- What needs to be done: For the entries below, repeat exactly each line starting with the one that contains "The target was" and going on through the one that contains "Predicted starting complex, target", and no others.

- Material for this task:
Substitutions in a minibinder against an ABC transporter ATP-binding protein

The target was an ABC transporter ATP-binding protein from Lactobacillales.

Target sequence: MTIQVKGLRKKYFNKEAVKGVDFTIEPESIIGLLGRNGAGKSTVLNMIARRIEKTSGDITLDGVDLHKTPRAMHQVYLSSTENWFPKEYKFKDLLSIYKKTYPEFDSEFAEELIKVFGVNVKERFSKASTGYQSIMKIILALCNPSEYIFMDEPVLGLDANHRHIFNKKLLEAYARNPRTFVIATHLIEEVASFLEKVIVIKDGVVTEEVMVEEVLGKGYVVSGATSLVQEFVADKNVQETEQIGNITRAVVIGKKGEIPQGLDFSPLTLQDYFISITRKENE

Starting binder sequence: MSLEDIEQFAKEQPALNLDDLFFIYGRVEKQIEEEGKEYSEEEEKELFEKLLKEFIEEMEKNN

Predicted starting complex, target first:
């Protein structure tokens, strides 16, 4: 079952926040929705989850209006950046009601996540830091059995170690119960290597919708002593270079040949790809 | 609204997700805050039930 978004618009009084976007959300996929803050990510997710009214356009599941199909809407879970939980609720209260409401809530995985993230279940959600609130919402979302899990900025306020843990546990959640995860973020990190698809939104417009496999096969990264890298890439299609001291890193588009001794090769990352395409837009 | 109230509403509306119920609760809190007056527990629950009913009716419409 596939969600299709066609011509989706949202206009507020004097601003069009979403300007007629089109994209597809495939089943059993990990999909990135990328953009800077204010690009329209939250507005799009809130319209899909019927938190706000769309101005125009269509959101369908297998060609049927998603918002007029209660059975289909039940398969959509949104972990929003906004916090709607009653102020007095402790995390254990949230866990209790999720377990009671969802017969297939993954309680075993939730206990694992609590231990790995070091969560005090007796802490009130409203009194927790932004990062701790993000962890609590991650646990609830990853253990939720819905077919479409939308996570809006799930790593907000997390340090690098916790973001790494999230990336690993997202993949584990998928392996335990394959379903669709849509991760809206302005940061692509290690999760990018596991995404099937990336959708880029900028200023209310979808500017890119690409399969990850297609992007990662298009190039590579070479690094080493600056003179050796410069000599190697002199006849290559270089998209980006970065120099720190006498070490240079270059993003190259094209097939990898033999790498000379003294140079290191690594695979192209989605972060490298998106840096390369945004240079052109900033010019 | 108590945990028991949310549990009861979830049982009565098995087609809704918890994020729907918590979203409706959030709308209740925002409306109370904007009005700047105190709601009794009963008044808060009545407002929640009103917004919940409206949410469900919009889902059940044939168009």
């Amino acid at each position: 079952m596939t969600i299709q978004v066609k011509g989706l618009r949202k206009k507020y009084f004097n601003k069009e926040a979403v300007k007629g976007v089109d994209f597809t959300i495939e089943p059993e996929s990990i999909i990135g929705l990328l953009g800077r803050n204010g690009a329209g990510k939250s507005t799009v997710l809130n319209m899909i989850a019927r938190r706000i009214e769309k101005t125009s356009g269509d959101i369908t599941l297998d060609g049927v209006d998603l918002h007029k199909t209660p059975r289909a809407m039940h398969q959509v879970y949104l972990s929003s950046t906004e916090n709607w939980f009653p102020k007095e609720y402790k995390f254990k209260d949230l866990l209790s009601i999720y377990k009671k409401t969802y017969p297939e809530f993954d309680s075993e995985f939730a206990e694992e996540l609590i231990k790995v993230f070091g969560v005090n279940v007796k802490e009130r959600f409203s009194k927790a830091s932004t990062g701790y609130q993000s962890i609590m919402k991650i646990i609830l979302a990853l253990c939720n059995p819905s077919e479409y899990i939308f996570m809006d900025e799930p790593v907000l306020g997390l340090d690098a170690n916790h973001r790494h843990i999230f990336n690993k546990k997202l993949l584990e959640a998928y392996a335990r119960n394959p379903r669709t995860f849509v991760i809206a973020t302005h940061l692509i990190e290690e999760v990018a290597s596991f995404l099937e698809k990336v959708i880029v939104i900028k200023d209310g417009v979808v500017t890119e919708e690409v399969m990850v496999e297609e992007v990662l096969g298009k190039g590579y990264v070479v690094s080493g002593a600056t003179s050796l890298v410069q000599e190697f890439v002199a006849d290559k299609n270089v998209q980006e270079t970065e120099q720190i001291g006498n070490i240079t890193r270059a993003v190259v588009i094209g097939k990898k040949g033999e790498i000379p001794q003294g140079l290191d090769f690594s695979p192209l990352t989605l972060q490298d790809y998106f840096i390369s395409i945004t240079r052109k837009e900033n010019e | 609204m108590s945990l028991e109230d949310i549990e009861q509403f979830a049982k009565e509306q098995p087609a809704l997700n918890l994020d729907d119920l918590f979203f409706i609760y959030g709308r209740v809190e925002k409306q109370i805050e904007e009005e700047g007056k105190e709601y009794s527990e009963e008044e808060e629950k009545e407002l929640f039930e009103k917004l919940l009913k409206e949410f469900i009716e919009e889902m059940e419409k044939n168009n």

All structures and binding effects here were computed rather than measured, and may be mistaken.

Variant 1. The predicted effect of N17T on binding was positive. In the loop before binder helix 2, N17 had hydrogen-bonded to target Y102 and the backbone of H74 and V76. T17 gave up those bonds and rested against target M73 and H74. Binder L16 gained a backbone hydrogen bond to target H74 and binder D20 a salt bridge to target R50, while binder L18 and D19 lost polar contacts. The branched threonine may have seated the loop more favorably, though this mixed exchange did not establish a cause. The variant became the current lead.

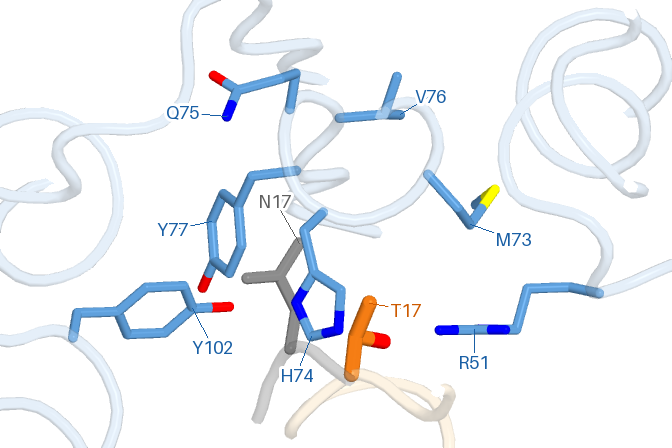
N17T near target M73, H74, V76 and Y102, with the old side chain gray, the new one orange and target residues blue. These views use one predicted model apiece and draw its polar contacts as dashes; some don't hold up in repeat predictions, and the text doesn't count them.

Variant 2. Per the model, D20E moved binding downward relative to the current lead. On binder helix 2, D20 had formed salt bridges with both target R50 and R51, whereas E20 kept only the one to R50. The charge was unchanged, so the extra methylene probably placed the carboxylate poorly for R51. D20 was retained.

- Output for this task:
The target was an ABC transporter ATP-binding protein from Lactobacillales.

Target sequence: MTIQVKGLRKKYFNKEAVKGVDFTIEPESIIGLLGRNGAGKSTVLNMIARRIEKTSGDITLDGVDLHKTPRAMHQVYLSSTENWFPKEYKFKDLLSIYKKTYPEFDSEFAEELIKVFGVNVKERFSKASTGYQSIMKIILALCNPSEYIFMDEPVLGLDANHRHIFNKKLLEAYARNPRTFVIATHLIEEVASFLEKVIVIKDGVVTEEVMVEEVLGKGYVVSGATSLVQEFVADKNVQETEQIGNITRAVVIGKKGEIPQGLDFSPLTLQDYFISITRKENE

Starting binder sequence: MSLEDIEQFAKEQPALNLDDLFFIYGRVEKQIEEEGKEYSEEEEKELFEKLLKEFIEEMEKNN

Predicted starting complex, target first:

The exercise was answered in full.